The corners of Vincent’s mouth twitched, slowly curling into a blood-smeared grin, revealing four long, sharpened fangs in the place where his upper eye teeth had just been.
More memories crashed back: Vincent’s hand on someone’ s neck, a sickening snap, a body crumpling to the asphalt.
Adam reared back, Vincent’s slick fingers falling away from his jaw, and he slammed back against the headboard, making his vision blur.
It didn’t matter. He swung his fist back out at the human shape— no, not human —in front of him and felt that satisfying burn again in his hand as it connected with some part of Vincent’s face.
He didn’t wait for his sight to adjust as he scrambled toward the other side of the bed, a strange feeling of heaviness on his good ankle barely registering as he did.
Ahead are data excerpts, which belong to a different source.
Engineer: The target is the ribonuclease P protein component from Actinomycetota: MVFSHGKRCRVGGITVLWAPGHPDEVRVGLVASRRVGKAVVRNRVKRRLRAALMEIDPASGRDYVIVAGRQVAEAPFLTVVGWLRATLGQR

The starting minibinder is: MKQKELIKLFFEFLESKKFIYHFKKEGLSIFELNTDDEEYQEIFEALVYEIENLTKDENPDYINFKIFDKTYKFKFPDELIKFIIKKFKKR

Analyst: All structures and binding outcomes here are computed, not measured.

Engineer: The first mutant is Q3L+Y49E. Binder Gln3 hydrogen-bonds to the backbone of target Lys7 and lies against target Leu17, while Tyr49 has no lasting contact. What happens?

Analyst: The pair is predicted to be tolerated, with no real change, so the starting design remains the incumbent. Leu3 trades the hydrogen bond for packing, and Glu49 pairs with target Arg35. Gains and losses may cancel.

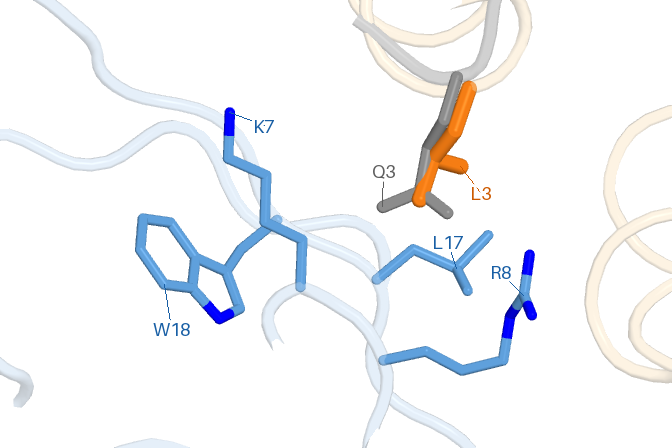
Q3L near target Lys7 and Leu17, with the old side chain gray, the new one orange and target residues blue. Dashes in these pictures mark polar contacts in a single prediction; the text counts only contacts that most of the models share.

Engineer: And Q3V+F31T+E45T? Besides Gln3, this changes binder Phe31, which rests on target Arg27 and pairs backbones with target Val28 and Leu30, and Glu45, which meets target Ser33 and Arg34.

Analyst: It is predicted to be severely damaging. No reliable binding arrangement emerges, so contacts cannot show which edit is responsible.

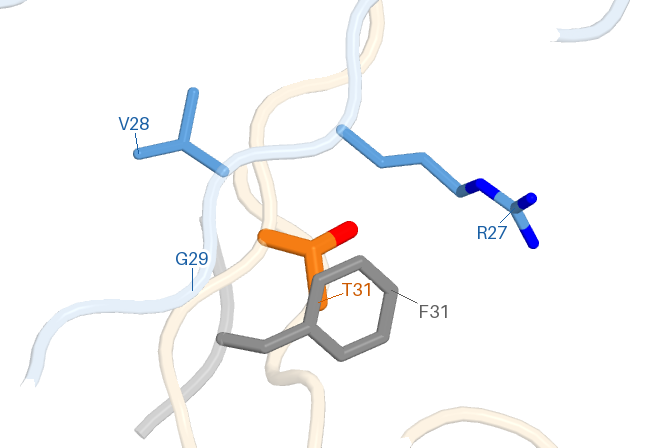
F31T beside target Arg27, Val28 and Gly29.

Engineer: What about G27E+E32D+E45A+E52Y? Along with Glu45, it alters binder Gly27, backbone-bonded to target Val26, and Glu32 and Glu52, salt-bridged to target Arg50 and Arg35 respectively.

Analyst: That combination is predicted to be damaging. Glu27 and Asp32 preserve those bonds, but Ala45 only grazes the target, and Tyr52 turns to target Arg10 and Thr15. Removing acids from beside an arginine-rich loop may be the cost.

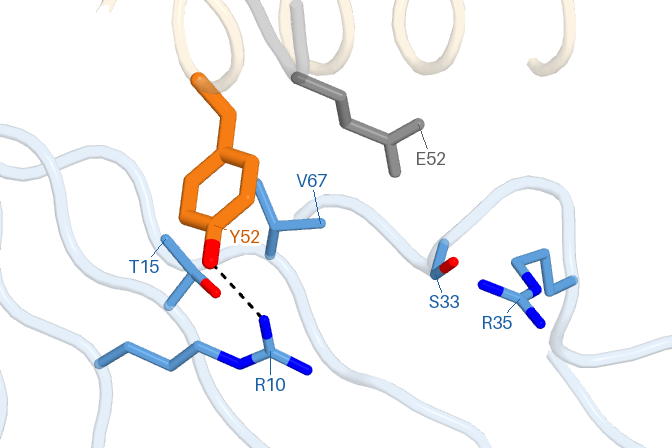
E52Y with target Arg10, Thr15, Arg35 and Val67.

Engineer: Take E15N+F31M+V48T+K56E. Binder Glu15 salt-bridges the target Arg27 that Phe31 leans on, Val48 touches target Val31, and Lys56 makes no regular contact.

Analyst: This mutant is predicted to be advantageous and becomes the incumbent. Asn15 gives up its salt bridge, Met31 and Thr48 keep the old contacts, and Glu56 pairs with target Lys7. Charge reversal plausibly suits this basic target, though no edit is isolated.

He just needed to put distance between him and the blond with the messed up face.
He reached as far as could, seeing his damp clothes and his shoes on the ground just inches beyond his reach, complete with his prosthetic sticking up out of his shoe. So close. But metal dug into his ankle as he reach, accompanied with the sound of a chain moving against the bedframe.
Shit.
Adam cried out as Vincent yanked hard on the chain, dragging him back from the edge of the bed.
He propped himself up on his elbows, trying to maintain some composure as he avoided looking down at his stump.
At least Vincent left the silicone prosthetic sleeve on.
It only made him feel slightly less embarrassed and pissed off.
Adam stared up at Vincent, breathing hard through his nose.
Those eyes. And the teeth.
The memory of the woman became clearer of the dancer from behind the club. Beth. He’d snapped her neck.
“Y-You killed that stripper,” Adam blurted, unable to tear his stare away from Vincent’s face.
“Dancer,” Vincent corrected calmly. “They’re called dancers. Stripper has such a negative connotation. And I did not kill her.”